Unknown attackers used eScan’s update infrastructure to deliver a persistent downloader to enterprise and consumer endpoints on January 20, 2026, during a roughly two hour window that prompted the vendor to take update servers offline for over eight hours.
KEY FACTS
- Incident Unauthorized access to a regional update server configuration allowed distribution of a corrupt update
- When January 20, 2026, for about two hours
- Impact Multi stage downloader deployed to enterprise and consumer systems
- Mitigation A patch was released and impacted update servers were isolated
In a technical analysis, Morphisec said the malicious update replaced the legitimate C:\Program Files (x86)\escan\reload.exe with a rogue binary that drops a downloader designed to establish persistence, block updates and fetch additional payloads including CONSCTLX.exe.

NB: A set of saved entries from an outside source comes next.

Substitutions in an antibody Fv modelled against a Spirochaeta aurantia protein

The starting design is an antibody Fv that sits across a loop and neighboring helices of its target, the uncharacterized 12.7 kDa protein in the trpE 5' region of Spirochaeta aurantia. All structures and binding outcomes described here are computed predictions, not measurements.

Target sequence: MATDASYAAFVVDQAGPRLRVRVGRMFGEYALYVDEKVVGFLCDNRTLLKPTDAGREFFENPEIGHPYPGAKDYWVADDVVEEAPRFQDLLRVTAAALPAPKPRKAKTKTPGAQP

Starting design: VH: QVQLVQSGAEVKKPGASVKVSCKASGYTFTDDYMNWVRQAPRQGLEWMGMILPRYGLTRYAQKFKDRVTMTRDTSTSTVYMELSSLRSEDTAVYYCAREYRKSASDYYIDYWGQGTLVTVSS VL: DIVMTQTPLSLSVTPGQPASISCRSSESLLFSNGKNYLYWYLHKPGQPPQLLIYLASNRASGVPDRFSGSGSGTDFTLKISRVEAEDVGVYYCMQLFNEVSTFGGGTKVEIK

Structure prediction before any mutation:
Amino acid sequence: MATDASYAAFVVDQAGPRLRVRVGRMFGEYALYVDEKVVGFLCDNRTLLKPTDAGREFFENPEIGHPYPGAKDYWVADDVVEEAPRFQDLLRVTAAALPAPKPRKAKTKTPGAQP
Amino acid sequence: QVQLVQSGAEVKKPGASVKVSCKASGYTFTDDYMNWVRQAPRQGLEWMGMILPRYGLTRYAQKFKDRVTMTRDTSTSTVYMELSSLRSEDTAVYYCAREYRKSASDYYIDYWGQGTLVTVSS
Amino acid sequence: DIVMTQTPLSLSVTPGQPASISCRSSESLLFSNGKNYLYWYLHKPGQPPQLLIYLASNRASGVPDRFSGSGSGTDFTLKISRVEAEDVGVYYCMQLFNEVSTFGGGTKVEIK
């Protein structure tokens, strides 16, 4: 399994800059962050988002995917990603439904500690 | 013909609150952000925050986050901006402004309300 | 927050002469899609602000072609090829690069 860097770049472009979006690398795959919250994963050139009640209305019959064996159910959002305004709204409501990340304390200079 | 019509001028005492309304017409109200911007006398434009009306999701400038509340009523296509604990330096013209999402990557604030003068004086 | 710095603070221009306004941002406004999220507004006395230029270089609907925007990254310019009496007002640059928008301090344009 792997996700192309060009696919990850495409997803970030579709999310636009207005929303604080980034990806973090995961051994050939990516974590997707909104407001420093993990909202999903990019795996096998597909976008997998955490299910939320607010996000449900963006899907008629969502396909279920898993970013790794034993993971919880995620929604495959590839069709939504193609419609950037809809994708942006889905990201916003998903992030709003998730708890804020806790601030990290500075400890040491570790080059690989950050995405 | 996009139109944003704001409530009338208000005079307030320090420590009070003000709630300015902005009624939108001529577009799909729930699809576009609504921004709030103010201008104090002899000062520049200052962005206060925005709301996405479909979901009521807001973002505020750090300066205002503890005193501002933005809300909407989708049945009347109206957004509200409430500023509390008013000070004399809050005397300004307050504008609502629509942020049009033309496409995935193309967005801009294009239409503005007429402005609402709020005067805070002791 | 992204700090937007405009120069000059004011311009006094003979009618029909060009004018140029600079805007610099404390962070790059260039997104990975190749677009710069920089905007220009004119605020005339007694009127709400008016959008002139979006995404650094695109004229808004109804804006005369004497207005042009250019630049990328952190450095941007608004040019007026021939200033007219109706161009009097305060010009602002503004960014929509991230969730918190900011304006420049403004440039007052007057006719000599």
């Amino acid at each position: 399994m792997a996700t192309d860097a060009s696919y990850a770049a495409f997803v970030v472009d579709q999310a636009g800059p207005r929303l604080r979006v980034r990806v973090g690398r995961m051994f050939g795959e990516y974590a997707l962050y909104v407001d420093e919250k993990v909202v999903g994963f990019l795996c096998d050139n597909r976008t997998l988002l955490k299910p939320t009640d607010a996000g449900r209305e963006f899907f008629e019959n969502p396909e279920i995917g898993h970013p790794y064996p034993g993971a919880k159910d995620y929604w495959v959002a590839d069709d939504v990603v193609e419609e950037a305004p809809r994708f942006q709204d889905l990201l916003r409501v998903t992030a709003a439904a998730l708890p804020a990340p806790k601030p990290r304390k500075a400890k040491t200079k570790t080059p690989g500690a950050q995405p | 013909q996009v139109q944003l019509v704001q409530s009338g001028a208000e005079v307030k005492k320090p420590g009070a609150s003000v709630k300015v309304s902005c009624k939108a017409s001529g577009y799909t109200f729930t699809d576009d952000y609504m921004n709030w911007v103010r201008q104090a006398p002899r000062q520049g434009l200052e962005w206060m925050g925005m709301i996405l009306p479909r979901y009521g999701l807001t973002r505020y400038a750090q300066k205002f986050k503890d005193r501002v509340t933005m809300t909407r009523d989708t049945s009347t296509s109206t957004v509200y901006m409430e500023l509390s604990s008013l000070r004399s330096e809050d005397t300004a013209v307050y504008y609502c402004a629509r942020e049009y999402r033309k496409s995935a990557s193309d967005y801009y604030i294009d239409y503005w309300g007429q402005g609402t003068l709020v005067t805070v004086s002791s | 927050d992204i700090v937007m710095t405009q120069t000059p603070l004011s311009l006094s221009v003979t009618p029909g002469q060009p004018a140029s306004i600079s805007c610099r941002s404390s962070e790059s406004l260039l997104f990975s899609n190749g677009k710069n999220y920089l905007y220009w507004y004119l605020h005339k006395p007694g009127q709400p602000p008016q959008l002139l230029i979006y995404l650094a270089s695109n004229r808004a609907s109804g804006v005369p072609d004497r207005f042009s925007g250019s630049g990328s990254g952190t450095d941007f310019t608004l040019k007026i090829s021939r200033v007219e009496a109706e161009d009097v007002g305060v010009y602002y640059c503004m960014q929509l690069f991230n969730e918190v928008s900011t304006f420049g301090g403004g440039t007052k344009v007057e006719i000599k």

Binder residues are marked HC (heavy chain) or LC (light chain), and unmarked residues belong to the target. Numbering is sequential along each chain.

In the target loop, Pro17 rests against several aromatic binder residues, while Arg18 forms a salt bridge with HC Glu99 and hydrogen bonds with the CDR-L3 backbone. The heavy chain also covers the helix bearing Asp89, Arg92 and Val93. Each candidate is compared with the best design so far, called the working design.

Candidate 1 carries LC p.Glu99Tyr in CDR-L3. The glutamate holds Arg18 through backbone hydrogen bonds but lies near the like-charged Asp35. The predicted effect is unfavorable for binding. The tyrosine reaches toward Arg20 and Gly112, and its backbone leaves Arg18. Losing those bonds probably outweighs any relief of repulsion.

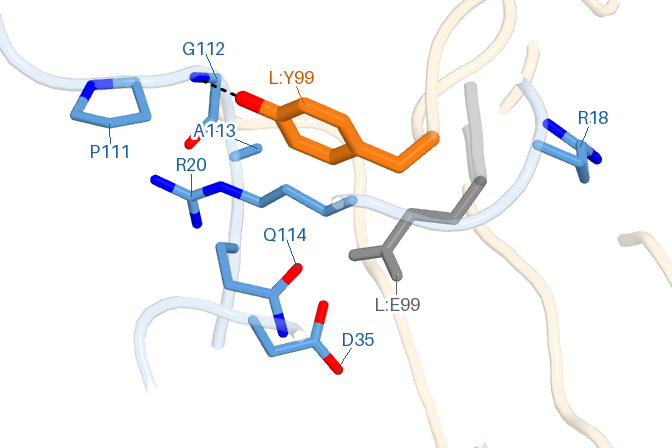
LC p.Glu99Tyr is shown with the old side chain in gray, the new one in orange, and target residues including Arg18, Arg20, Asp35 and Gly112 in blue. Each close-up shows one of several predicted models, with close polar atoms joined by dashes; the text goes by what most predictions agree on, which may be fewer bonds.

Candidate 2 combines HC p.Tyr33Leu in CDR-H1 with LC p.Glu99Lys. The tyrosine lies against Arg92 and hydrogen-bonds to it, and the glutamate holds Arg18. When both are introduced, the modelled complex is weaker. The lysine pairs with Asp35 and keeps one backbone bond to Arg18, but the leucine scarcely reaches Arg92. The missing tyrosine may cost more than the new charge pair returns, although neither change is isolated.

MicroWorld Technologies advisory states the company detected unauthorized access to its regional update server configuration, isolated the impacted update servers for more than eight hours and released a patch that reverts the malicious changes.

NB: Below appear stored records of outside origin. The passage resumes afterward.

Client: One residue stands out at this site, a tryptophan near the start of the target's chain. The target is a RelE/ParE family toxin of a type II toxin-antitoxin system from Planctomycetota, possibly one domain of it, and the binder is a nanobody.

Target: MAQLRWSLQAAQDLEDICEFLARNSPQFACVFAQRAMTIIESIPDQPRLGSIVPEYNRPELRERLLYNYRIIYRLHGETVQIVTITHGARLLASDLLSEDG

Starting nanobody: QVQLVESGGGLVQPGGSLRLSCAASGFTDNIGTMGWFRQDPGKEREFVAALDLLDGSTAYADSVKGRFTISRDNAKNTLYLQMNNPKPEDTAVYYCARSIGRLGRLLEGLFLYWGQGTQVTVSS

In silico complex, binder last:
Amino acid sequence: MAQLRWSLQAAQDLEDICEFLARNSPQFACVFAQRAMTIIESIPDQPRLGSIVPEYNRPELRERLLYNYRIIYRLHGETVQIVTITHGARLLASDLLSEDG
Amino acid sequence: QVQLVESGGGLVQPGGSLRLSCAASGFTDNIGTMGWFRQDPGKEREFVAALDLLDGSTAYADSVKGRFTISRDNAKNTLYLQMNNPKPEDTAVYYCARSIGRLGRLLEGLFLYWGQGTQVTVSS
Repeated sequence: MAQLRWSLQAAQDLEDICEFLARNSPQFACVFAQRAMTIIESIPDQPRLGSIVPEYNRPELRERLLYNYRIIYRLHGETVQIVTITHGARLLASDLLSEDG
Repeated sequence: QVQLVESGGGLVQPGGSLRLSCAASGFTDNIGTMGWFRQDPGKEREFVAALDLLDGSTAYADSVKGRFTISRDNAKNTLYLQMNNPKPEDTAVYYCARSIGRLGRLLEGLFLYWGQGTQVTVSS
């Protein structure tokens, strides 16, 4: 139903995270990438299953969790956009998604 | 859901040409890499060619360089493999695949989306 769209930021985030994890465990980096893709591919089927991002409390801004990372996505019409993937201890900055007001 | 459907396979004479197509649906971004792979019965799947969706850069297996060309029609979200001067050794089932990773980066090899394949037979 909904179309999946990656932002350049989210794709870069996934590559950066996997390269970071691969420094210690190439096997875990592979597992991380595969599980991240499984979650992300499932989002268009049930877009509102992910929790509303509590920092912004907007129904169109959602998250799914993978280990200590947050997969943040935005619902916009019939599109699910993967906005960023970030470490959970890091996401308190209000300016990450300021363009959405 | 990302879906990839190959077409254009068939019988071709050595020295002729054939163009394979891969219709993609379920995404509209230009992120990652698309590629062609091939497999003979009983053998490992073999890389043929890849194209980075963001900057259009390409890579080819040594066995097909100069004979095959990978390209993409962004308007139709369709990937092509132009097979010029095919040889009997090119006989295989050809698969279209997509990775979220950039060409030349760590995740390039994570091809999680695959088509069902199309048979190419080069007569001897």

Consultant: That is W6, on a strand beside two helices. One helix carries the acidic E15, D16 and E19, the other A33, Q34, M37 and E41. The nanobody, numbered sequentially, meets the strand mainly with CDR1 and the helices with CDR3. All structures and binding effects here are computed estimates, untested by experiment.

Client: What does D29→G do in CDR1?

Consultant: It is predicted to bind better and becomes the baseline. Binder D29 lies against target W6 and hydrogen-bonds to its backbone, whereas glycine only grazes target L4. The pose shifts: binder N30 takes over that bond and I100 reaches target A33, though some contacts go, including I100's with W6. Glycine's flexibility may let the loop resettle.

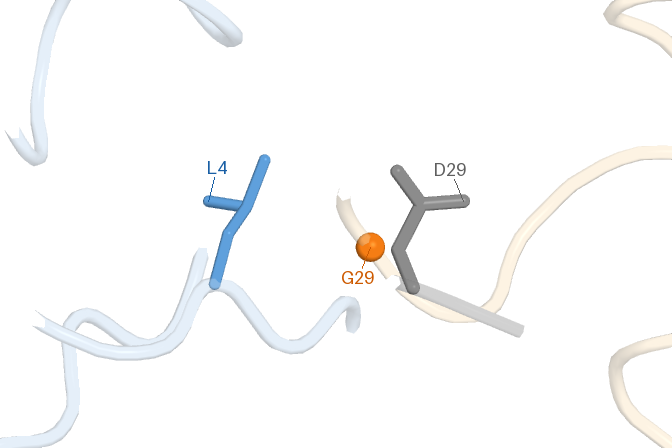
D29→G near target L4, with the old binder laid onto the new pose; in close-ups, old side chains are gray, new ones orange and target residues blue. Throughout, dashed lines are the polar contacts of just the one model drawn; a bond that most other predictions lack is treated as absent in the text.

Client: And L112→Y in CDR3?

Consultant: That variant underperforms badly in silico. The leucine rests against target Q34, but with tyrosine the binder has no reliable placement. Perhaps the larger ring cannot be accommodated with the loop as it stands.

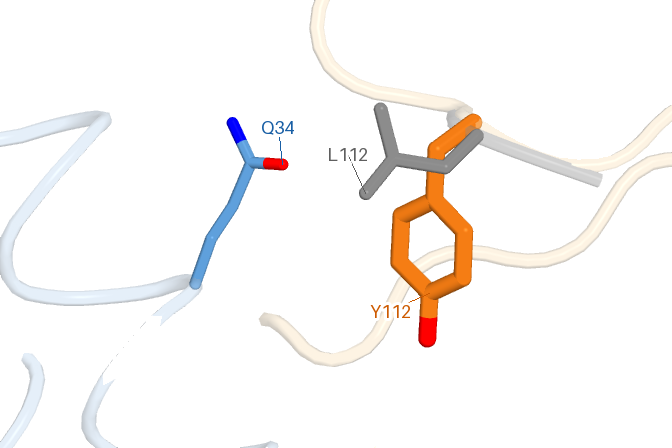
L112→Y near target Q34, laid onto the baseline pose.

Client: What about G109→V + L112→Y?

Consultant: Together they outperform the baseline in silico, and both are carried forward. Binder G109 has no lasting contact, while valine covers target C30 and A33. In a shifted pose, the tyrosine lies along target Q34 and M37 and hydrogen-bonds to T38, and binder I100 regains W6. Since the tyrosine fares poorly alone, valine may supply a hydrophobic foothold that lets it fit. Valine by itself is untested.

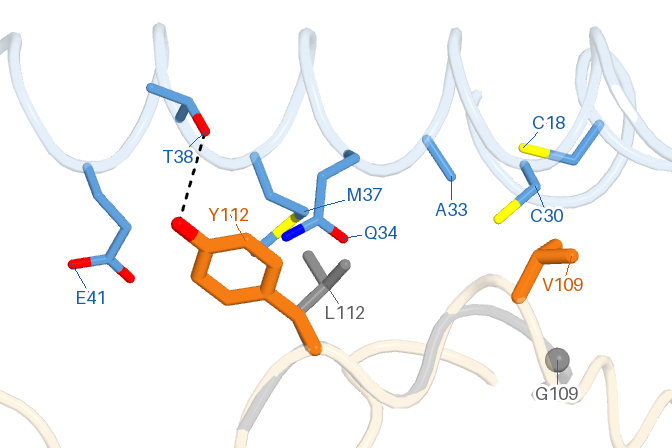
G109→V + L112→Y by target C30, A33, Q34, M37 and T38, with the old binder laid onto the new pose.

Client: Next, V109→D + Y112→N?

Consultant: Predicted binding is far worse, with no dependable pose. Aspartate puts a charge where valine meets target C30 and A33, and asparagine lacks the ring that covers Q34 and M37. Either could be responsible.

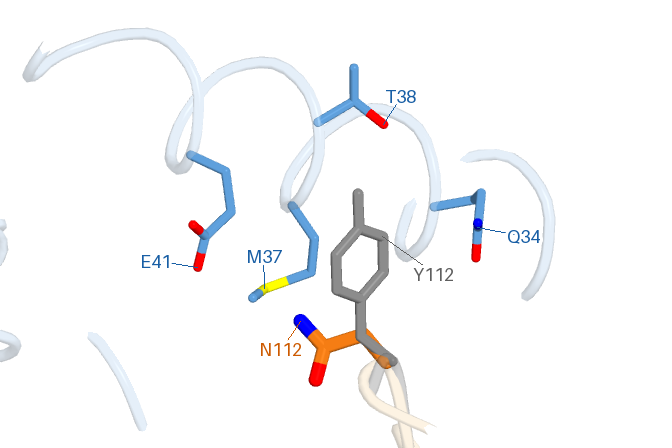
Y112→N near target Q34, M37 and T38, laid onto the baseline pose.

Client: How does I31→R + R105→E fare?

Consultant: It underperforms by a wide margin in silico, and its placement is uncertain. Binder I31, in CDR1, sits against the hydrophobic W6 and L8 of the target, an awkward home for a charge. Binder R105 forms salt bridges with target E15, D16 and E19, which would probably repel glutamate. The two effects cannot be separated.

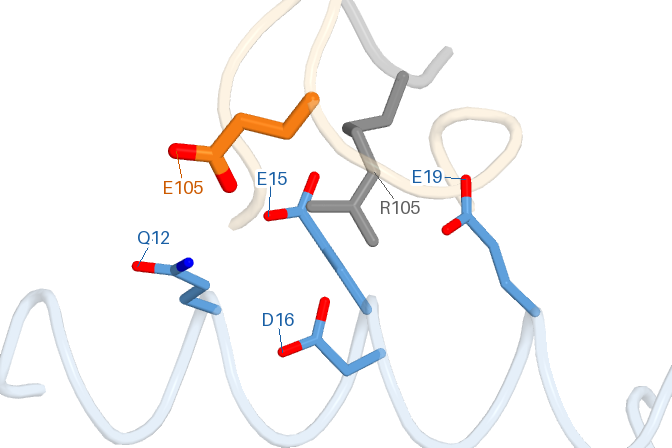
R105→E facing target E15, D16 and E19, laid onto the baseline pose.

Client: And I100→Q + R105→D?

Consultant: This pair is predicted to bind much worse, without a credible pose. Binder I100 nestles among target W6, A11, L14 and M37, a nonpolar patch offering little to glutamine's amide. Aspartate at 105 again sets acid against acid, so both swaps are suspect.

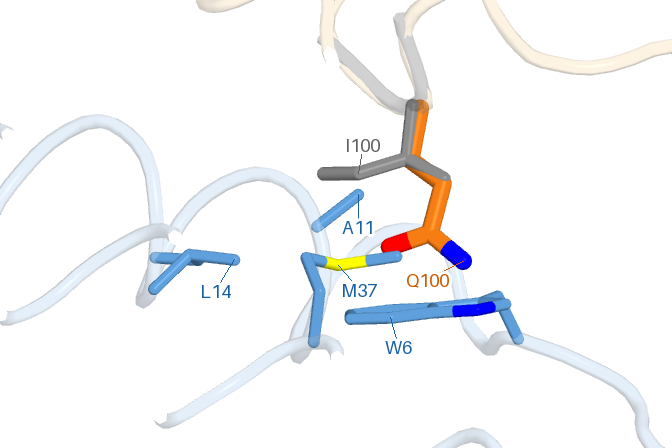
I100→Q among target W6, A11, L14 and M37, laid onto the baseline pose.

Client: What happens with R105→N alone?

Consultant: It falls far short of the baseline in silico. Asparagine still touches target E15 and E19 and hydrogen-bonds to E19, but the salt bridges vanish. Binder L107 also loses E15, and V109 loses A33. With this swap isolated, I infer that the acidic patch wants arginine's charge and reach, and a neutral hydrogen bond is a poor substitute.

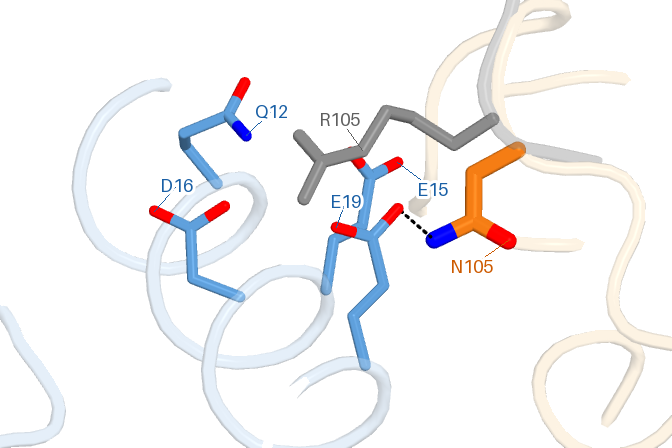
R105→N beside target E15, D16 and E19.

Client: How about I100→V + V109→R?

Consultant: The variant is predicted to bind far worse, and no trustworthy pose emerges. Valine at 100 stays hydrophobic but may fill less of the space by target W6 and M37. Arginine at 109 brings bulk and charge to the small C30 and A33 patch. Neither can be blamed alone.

A Kaspersky analysis shows hundreds of machines encountered infection attempts, mainly in India, Bangladesh, Sri Lanka and the Philippines.
The replaced reload.exe uses an AMSI bypass and an UnmanagedPowerShell based loader to run three Base64 encoded PowerShell payloads that tamper with the product, check installed software against a blocklist and download CONSCTLX.exe plus a secondary PowerShell payload that is scheduled for execution. One component also updates Eupdate.ini to make the product appear current.
WHY IT MATTERS
The incident is a rare supply chain compromise of an antivirus update mechanism and shows how malicious updates can disable remediation and persist on endpoints. Affected organizations should apply the vendor patch and contact the vendor to obtain the fix.